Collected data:
++++++++++++++++++++

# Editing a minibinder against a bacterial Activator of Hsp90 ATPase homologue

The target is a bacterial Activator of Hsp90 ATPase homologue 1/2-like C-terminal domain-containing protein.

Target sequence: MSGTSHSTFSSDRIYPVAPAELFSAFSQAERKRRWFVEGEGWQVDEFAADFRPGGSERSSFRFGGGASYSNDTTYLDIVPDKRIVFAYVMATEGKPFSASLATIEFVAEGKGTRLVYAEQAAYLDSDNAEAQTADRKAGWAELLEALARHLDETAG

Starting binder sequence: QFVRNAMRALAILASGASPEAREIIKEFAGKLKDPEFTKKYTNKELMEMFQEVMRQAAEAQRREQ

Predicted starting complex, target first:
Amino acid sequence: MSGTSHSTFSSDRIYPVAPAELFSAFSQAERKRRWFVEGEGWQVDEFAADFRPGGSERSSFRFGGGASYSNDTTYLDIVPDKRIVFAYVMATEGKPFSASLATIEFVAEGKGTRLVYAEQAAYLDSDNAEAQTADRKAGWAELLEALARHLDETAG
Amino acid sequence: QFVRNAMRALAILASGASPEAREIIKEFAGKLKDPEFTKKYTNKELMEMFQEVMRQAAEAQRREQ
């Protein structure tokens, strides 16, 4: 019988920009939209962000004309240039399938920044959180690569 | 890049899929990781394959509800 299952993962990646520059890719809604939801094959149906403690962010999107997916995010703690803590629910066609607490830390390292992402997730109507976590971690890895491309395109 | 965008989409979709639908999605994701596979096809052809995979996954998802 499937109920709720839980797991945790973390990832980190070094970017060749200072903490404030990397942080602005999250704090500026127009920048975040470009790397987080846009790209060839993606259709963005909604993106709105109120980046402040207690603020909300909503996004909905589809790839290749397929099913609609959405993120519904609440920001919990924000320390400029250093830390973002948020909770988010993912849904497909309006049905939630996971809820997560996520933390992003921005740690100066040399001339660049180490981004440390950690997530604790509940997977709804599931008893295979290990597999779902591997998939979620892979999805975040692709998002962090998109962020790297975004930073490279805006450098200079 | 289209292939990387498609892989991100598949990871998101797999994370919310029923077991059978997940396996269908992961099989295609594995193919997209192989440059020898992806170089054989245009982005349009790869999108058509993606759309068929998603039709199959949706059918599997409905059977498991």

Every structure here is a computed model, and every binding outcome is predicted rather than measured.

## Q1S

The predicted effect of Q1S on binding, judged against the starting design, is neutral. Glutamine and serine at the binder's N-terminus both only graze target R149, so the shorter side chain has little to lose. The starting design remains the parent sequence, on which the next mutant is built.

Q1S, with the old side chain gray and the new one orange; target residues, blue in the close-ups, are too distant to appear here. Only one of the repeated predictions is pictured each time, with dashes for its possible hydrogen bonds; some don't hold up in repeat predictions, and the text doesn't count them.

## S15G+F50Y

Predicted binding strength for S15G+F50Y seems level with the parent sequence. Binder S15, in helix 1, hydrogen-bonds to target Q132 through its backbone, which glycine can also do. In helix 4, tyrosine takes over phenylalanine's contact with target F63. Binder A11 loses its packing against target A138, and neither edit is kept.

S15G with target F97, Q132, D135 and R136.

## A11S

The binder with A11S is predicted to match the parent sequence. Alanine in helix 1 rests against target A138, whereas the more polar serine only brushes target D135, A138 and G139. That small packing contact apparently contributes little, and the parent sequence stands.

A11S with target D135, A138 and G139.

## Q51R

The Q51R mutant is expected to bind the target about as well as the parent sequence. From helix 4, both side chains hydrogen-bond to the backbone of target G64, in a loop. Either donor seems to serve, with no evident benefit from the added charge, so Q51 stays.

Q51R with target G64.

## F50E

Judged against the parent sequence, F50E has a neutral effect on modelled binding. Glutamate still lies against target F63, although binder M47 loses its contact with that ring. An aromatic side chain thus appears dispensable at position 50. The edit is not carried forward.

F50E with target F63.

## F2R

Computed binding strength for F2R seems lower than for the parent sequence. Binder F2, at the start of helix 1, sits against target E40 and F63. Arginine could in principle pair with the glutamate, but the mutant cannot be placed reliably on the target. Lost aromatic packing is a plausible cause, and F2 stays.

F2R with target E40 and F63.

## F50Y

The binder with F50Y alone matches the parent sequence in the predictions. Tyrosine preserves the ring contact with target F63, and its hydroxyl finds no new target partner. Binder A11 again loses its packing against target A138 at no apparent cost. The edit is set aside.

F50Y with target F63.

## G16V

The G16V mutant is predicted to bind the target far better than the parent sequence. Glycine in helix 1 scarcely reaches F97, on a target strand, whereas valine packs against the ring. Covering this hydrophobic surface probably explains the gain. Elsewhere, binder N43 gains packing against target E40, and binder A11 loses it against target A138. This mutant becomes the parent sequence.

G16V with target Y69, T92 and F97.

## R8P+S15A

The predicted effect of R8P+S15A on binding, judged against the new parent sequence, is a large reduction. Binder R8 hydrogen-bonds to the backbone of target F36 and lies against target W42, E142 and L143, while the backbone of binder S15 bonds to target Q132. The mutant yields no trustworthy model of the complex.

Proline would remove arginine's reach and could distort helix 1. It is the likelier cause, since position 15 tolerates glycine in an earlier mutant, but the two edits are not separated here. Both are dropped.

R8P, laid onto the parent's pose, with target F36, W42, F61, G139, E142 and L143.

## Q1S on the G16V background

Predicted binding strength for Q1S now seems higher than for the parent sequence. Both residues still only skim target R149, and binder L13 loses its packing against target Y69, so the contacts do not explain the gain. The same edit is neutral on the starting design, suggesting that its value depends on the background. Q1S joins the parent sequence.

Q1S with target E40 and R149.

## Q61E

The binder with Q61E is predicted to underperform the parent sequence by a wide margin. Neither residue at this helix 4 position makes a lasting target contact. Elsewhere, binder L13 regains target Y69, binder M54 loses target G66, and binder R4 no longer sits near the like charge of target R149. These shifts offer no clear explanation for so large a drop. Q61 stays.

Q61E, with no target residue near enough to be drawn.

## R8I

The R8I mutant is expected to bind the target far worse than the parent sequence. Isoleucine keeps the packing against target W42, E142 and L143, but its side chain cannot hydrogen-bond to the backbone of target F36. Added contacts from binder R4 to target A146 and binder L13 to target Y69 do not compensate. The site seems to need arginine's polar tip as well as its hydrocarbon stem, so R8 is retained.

++++++++++++++++++++

To do => Set down, exactly as written, each line of the data from its opening line through the one containing "The target is". Output nothing more.

Reply =>
# Editing a minibinder against a bacterial Activator of Hsp90 ATPase homologue

The target is a bacterial Activator of Hsp90 ATPase homologue 1/2-like C-terminal domain-containing protein.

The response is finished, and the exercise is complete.